The bread tasted like angel food cake to us after all that hard
black German bread; it was unbelievable how much flavor there was
in white bread. We were to eat in this area only for the first day,
as, due to our weakened condition, our diet and amount was to be
limited. The second day, in Stage 2, we went to a different, mess
hall and on the third day to Stage 3. Each day we received more
food. As there were no fences between these areas some guys would
go to all three mess halls for the same meal. The man named Irons
(who had won the mustache contest back in Sagan and still wore the
mustache here in France) was in the bunk next to me and at night we
heard him moving around at all hours. We later discovered that he
had a helmet full of food and was eating all night. Some of the
guys got sick from eating too much and there was a rumor of one man
dying from eating too many candy bars.
It was almost Mother's Day and each man was allowed to send a
Mother's Day greeting telegram home. I sent one to my stepmother so
everyone at home would know that I was okay and heading home. After
three days here we were taken by truck through the city of LeHarve,
France through narrow streets with the French people waving along
the way. When we arrived at the harbor a liberty ship was waiting
for us. After coming over on such a huge ship, this one looked like
a rowboat and we weren't too excited about crossing the Atlantic on
anything so small. We got on board and were surprised that there
were so few of us, about 200, and that we were not at all crowded.
the bunks were hammocks put up below decks and I was in the bow. We
sailed across the English Channel on water as smooth as could be
and enjoyed this part of the trip. When I was out on deck I stayed
in the middle as the ship was so narrow you could stand in the
middle and see over both sides. We sailed to Southampton, England
where we joined a large convoy heading home.

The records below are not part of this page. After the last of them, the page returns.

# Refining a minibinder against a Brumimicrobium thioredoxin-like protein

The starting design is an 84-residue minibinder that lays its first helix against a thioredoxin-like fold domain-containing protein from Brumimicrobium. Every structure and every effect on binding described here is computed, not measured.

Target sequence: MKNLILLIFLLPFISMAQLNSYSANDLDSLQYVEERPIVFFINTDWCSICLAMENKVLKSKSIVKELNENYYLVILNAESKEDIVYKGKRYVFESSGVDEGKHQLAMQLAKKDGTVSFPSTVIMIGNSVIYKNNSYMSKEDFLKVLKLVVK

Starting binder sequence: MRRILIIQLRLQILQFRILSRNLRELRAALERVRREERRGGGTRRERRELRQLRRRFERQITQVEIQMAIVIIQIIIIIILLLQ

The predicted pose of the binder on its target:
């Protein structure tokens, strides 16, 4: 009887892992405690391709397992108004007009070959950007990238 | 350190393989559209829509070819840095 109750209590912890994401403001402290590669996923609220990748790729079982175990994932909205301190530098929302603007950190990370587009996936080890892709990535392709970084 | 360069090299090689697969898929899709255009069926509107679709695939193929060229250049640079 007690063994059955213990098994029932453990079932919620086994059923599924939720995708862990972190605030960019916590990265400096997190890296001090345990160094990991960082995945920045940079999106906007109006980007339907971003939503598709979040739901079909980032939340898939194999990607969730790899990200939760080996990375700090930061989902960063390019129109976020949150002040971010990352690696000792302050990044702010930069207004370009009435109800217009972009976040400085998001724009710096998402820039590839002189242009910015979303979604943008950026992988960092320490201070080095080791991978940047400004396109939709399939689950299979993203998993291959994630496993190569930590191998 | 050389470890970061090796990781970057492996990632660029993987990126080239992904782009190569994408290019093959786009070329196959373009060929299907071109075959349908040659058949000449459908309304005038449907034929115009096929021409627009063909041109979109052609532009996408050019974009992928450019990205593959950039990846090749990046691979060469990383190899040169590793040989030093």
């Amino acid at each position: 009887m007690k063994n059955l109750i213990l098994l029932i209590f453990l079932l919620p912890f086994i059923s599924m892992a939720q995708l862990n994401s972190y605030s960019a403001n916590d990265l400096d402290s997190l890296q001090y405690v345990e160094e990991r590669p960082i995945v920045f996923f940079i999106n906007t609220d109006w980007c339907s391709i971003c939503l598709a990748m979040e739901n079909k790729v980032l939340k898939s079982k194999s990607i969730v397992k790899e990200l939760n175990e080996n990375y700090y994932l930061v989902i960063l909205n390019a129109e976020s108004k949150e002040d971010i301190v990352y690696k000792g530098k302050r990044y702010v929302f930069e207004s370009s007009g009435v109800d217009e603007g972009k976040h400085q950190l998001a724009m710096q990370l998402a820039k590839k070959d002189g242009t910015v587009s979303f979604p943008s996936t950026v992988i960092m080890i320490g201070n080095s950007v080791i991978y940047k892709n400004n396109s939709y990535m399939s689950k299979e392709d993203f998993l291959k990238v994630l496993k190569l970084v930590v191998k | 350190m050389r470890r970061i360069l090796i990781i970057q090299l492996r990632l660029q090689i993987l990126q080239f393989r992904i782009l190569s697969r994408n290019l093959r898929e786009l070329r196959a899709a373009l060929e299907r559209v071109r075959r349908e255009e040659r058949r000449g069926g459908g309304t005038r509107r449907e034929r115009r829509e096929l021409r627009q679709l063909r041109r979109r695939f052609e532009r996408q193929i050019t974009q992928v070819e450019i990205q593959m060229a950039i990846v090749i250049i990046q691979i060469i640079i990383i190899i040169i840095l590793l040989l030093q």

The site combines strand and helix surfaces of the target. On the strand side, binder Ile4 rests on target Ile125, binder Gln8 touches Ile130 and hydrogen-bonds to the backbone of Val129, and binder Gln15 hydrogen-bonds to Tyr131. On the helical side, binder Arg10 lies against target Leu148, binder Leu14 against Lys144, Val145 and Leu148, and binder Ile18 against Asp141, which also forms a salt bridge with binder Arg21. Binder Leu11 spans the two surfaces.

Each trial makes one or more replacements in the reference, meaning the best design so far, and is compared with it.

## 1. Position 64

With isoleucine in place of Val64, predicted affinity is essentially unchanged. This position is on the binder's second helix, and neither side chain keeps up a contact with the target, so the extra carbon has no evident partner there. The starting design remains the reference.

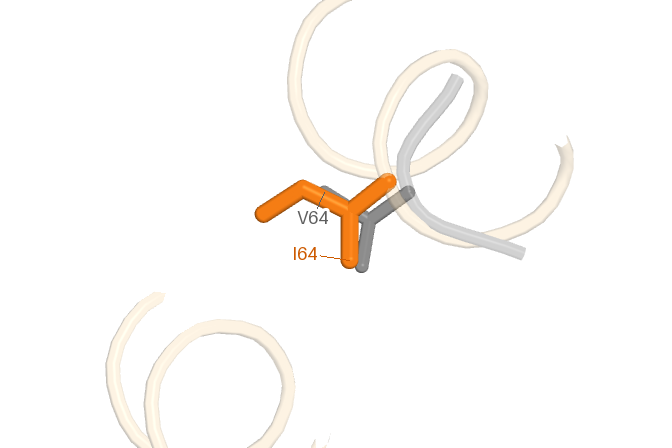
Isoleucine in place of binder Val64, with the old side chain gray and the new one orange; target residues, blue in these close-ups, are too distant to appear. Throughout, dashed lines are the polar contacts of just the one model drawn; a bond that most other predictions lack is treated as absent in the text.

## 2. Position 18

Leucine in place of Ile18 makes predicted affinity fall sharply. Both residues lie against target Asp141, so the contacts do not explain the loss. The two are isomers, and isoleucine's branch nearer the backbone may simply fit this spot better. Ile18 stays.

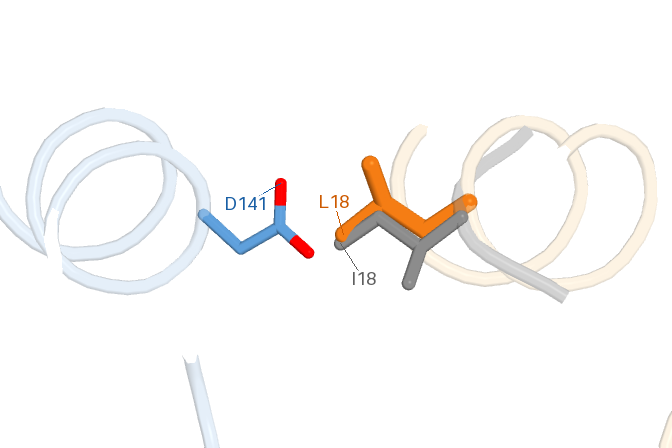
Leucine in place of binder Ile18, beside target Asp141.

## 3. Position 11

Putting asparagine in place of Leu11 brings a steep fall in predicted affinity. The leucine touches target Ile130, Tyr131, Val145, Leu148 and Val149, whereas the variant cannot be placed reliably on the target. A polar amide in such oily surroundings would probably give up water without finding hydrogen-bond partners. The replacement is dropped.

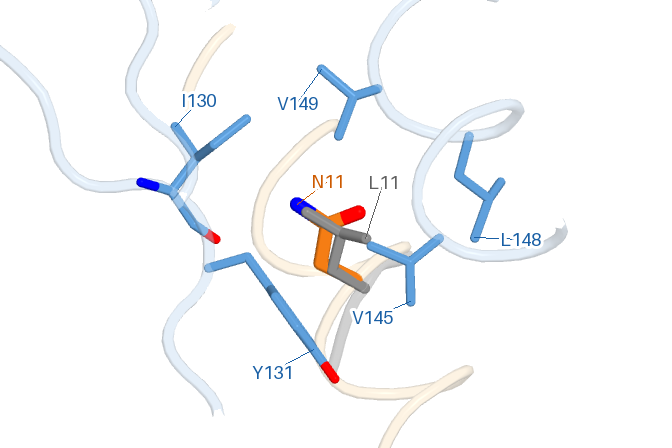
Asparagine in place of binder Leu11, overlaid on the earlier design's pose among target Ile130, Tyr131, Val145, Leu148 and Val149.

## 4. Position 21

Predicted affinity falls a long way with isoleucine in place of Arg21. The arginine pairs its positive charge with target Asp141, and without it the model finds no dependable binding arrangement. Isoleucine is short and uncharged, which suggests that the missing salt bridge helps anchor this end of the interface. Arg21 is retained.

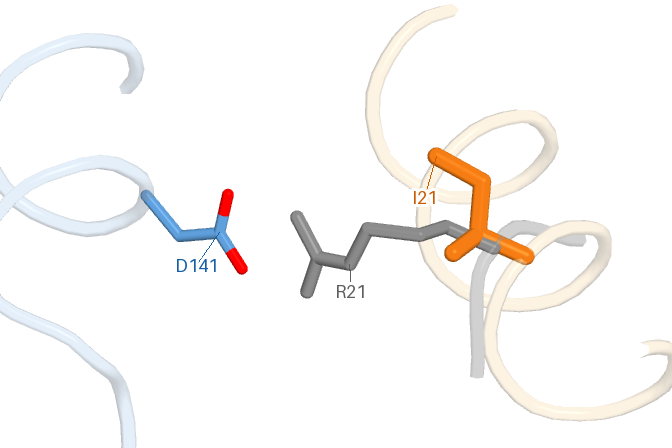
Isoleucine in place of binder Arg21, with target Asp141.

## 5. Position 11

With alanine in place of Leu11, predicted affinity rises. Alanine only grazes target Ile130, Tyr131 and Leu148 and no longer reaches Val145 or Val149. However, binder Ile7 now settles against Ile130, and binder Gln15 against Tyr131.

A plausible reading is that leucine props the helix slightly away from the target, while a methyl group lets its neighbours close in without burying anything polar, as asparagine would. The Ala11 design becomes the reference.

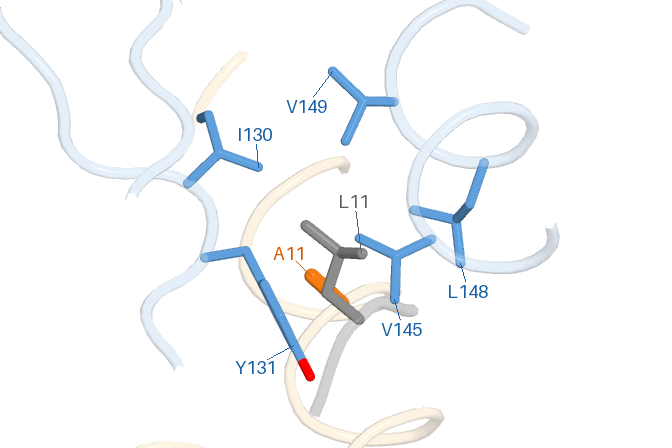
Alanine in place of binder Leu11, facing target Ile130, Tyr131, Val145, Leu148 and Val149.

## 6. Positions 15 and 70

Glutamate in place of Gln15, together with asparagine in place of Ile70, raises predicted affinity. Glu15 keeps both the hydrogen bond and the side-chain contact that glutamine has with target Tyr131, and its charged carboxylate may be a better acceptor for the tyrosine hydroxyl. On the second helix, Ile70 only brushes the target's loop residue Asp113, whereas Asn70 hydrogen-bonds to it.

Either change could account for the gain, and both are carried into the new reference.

Being an American ship, the food was wonderful and I had no
seasickness to spoil my appetite. The meal just alternated between
steak, chicken and turkey. After each meal we took oranges, apples,
or bananas up on deck and ate them while laying in the sunshine.
Although there were only about 200 of us, one meal we ate 75 jars
of peanut butter. The seas were quite calm the first few days out,
so we spent most of the time on deck to avoid the dark and
unpleasant below decks area. There were ships all around us and I
could count twenty plus destroyers for escort as there were still
German subs operating.
At about the middle of the Atlantic we ran into very stormy weather
with high seas. When you were an deck it sometimes looked as though
our ship was alone and the other ships would come up from behind
the swells only to disappear again. While laying in the hammocks
trying to sleep at night we would hang on to keep from falling out.
The bow, where I was, would come way up out of the water, shudder
quite violently, then fall to hit the water hard. The force was so
hard that it gradually broke all the light bulbs in the ceiling.
This weather was probably normal for the Navy, but airmen were not
used to it and worried about what might happen. After a few days
like this the weather improved for the remainder of the trip home.
When we emerged from the storm there were only about one third of
the ships left in the convoy and we wondered what had happened to
all the rest. We later learned that they had turned off for other
ports. The guys from the South were heading for southern ports and
those of us from the Northeast were going to New Jersey ports. As
we neared the U.S. the seas were much calmer and for a couple of
days we enjoyed sitting on deck and watching the porpoises swim
around the ship. We landed in New Jersey and were taken to Camp Dix
from which we had departed a year and a half before. It was late
May and we were looking forward to being home by Memorial Day.